Сама Асеева была как бы чудом сохранившимся осколком футуризма 1920-х годов, знала очень многих больших художников своей эпохи, отличаясь высокой культурой. «Толя, любить вас я не могу, а быть рядом — могу», — говорила Звереву «старуха» — так он ее звал. Она много натерпелась от него, ведь он избивал ее в порыве бешеной ревности. «Она пришла ко мне с Толей, — вспоминает Немухин, — и сразу показалась мне очень милой, жизнерадостной и непосредственной. Помню, что был декабрь. На ней была рыжеватенькая дубленка, а под глазом — огромный синяк! Она начала мне тут же жаловаться, что он ее ударил, а он — на ее неверность. Оказалось, что он приревновал ее к врачу. Когда тот начал осматривать Оксану Михайловну во время ее болезни, Зверев рассерженно спросил его, показывая на прослушивающий аппарат: “Зачем тебе даны эти штуки резиновые, а руками лапать не смей!”». Зверев ревновал возлюбленную и к ее покойному супругу-лауреату, возмущаясь мемориальной доской, установленной на доме. В общем, хорошо, что Зверев и вовсе не прибил Асееву.

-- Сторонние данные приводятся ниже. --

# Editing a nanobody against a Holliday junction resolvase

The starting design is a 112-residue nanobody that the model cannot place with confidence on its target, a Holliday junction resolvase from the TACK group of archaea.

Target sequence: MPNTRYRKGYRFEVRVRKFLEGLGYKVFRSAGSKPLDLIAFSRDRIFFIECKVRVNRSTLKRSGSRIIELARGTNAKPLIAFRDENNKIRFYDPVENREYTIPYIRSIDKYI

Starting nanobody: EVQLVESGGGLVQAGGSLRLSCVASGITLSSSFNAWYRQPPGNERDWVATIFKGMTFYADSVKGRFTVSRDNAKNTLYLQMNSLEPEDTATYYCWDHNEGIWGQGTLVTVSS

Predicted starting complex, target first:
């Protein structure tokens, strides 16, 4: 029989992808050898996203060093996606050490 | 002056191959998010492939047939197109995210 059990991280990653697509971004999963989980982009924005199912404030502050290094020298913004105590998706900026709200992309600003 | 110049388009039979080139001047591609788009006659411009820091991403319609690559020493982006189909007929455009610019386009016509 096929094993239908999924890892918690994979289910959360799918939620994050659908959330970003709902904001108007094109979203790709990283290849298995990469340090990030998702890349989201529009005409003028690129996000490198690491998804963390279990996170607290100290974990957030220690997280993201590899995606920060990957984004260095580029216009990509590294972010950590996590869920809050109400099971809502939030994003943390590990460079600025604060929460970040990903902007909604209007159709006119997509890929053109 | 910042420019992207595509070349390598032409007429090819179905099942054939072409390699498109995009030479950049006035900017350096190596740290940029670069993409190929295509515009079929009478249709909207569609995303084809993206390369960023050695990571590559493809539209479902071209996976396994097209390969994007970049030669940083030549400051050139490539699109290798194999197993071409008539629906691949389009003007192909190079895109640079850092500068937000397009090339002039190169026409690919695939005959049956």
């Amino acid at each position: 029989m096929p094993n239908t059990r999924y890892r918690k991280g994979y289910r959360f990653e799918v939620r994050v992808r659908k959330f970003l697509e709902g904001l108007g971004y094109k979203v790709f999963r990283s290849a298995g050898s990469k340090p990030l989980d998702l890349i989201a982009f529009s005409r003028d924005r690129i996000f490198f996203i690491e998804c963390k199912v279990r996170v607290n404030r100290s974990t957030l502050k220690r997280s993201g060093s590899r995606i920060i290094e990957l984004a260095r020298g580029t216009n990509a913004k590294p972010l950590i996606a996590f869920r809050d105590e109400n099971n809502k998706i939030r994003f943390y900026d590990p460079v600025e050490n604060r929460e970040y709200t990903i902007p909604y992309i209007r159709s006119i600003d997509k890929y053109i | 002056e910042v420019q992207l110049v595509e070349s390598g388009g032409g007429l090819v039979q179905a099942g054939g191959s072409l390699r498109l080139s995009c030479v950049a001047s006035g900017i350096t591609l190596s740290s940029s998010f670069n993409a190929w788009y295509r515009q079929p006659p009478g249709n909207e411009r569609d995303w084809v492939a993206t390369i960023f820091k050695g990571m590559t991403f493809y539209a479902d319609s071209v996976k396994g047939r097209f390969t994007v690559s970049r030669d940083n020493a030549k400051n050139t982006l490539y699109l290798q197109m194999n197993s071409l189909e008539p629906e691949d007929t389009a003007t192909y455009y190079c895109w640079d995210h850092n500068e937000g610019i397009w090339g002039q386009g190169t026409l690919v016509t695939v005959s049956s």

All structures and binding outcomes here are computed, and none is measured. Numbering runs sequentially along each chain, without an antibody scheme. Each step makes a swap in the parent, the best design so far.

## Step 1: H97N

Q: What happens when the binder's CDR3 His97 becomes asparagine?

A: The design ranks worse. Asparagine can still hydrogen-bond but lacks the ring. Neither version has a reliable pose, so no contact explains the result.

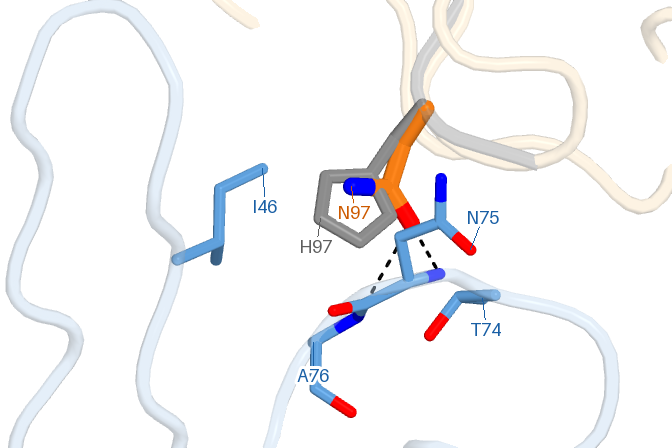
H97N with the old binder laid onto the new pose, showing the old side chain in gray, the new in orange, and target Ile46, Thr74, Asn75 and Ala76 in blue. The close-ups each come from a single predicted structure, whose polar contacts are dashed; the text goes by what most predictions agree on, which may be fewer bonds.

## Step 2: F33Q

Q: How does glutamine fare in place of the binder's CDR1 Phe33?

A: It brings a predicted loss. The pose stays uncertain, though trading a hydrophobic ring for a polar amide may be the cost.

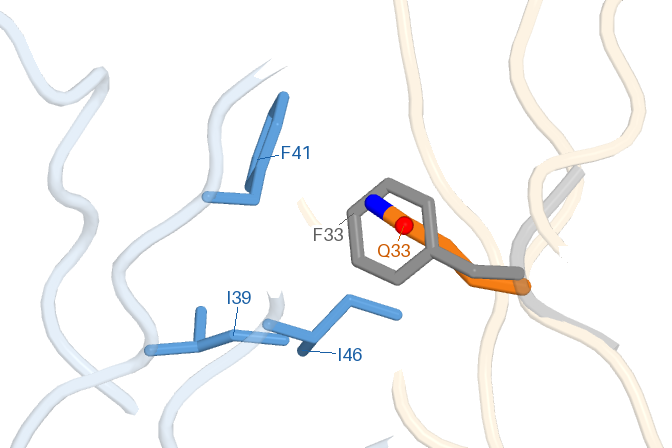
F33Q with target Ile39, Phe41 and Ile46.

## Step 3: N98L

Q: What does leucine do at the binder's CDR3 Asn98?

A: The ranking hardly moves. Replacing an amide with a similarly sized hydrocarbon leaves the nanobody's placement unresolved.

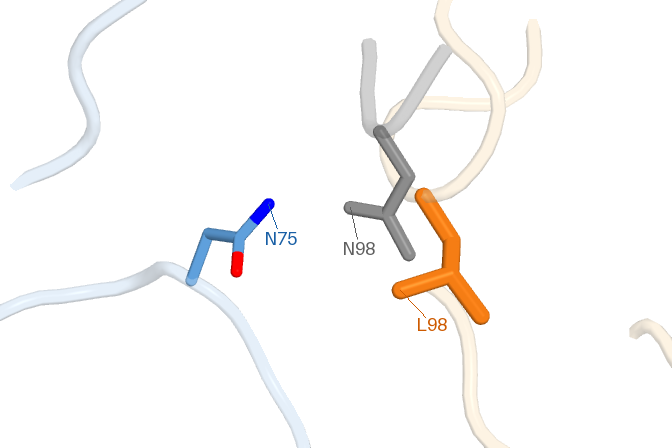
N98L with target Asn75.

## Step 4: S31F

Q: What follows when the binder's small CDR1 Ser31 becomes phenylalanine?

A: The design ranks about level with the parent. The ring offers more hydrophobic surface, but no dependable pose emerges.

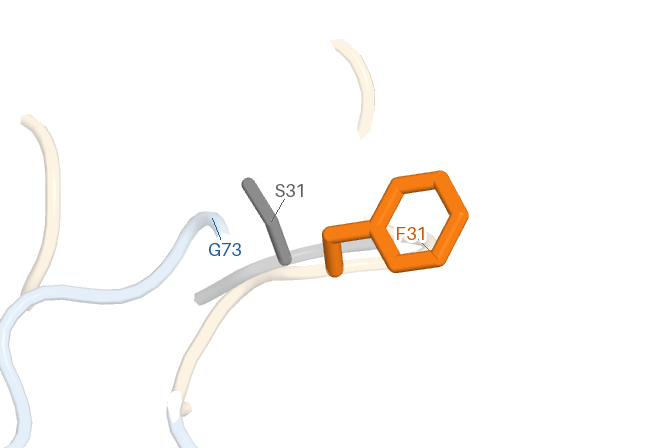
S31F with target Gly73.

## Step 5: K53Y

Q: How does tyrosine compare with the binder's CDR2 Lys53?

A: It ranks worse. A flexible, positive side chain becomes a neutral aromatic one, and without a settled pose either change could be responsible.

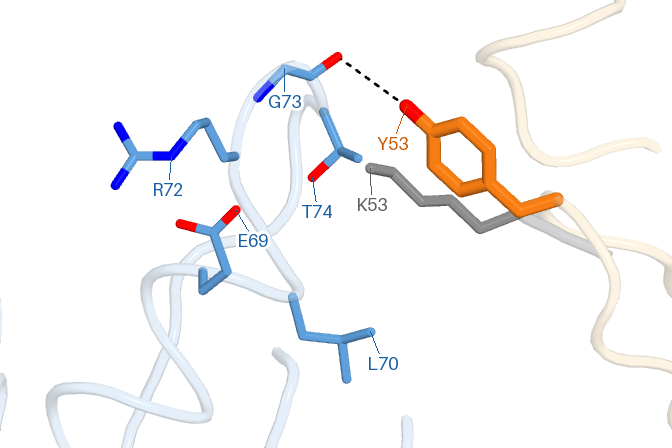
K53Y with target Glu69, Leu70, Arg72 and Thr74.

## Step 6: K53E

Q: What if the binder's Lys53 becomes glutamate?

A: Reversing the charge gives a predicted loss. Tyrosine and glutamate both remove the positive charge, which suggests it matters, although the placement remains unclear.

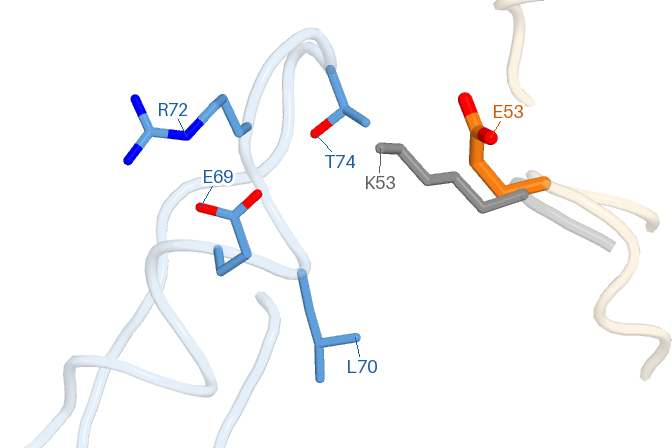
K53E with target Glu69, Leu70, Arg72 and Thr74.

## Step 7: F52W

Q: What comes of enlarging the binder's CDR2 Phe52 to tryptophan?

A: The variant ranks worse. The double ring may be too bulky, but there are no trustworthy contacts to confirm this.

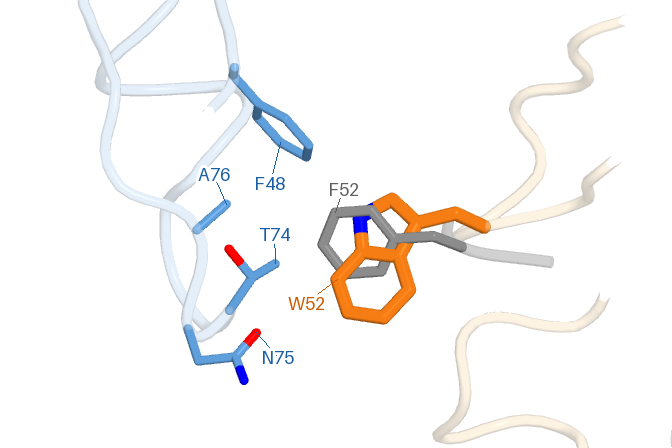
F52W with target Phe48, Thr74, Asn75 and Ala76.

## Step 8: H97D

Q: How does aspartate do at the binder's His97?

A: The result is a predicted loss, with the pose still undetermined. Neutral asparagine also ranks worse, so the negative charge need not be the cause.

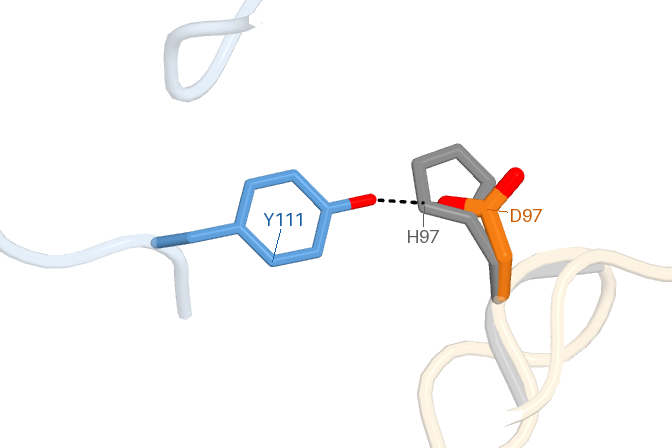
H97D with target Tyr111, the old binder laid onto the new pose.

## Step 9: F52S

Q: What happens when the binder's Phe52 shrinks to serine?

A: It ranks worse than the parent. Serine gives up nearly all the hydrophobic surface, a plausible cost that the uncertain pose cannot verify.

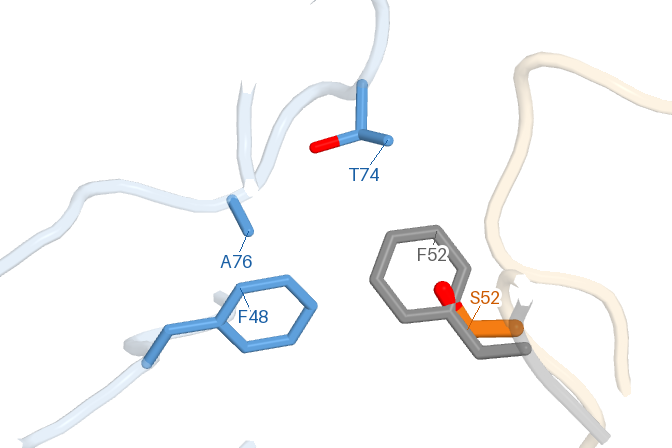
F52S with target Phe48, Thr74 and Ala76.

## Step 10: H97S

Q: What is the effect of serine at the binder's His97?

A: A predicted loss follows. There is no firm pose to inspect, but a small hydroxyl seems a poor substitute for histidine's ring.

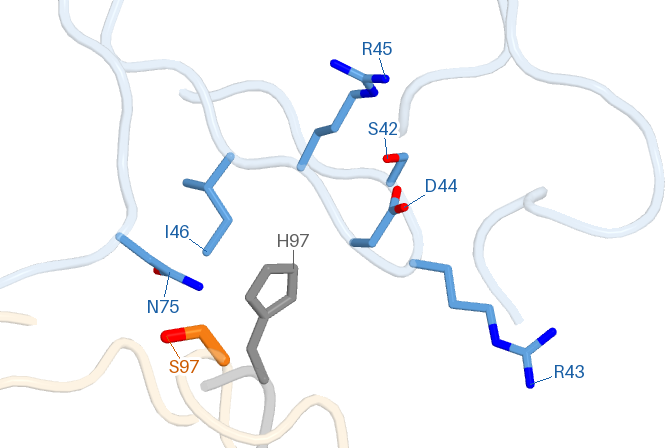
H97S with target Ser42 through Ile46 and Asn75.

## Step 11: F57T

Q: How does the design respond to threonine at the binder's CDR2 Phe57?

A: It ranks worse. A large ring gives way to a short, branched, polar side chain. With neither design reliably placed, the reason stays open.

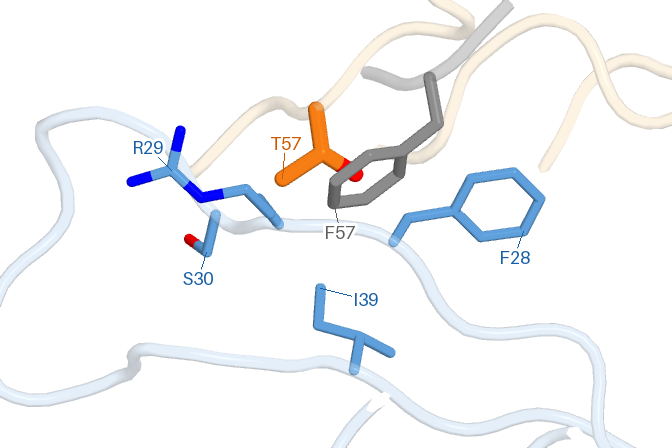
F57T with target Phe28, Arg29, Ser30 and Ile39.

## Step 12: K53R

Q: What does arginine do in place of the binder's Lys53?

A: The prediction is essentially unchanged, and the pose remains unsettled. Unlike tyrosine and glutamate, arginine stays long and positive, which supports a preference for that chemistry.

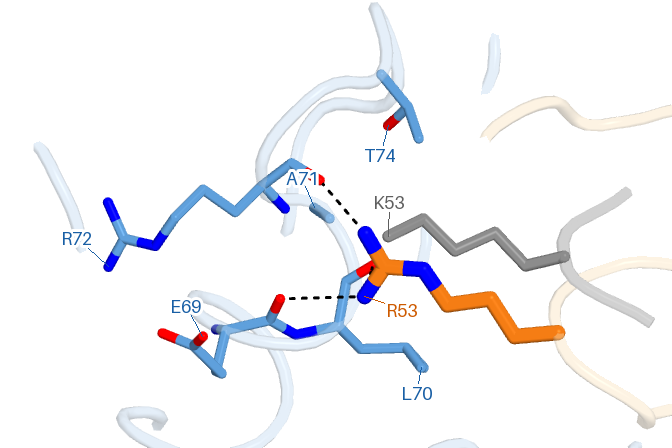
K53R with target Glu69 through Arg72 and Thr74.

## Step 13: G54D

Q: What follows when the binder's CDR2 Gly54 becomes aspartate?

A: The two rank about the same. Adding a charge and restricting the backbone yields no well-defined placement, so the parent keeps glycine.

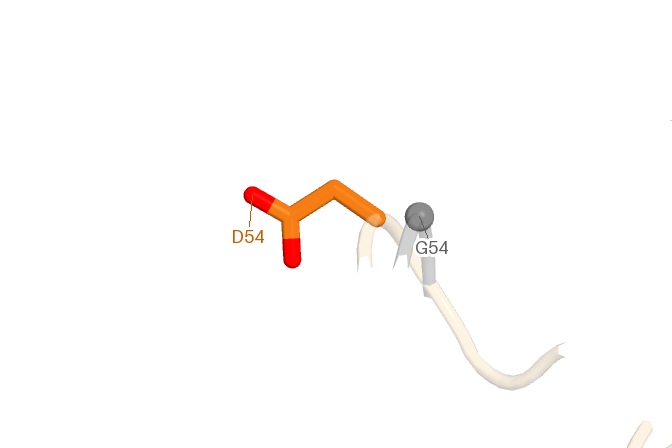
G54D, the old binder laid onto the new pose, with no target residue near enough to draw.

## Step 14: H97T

А в Переделкине однажды произошел такой случай. «К ней пришла женщина, которая по долгу службы интересовалась литературным наследием поэта Асеева. Они разговорились, а потом Асеева играла на пианино. Когда женщина ушла, со второго этажа спустился Зверев и в припадке ревности ударил Асееву по щеке. Он кричал: “Почему ты играла дважды?! Ты отняла у меня мое время!”», — свидетельствовал Владислав Шумский. В холодные вечера на даче Зверев, дабы согреть свою Дульсинею, топил печку собраниями сочинений Асеева. Вот когда они пригодились.
До сих пор бытует легенда о несметных богатствах Зверева, хранившихся у Асеевой дома. Дескать, самые лучшие свои работы художник спрятал у нее под кроватью, показывая только избранным. Счастливчики утверждают — эти работы очень высокого музейного уровня. Другой вопрос — куда они подевались? Тем не менее Асеева не только стала любимой моделью художника, создавшего немало чудных акварелей с ее ликом, но и помогала продавать Толе его произведения. В последние годы их романа она старалась не пускать его в квартиру (надоели пьяные дебоши): приоткрыв на цепочке дверь, в которую он ломился, Асеева выдавала возлюбленному по червонцу в день. Некоторое охлаждение их отношений, можно сказать дистанцирование, произошло к радости сестер Асеевой, не безуспешно боровшихся с Толей. В отличие от любимой «старухи» их он называл «чердачными старухами».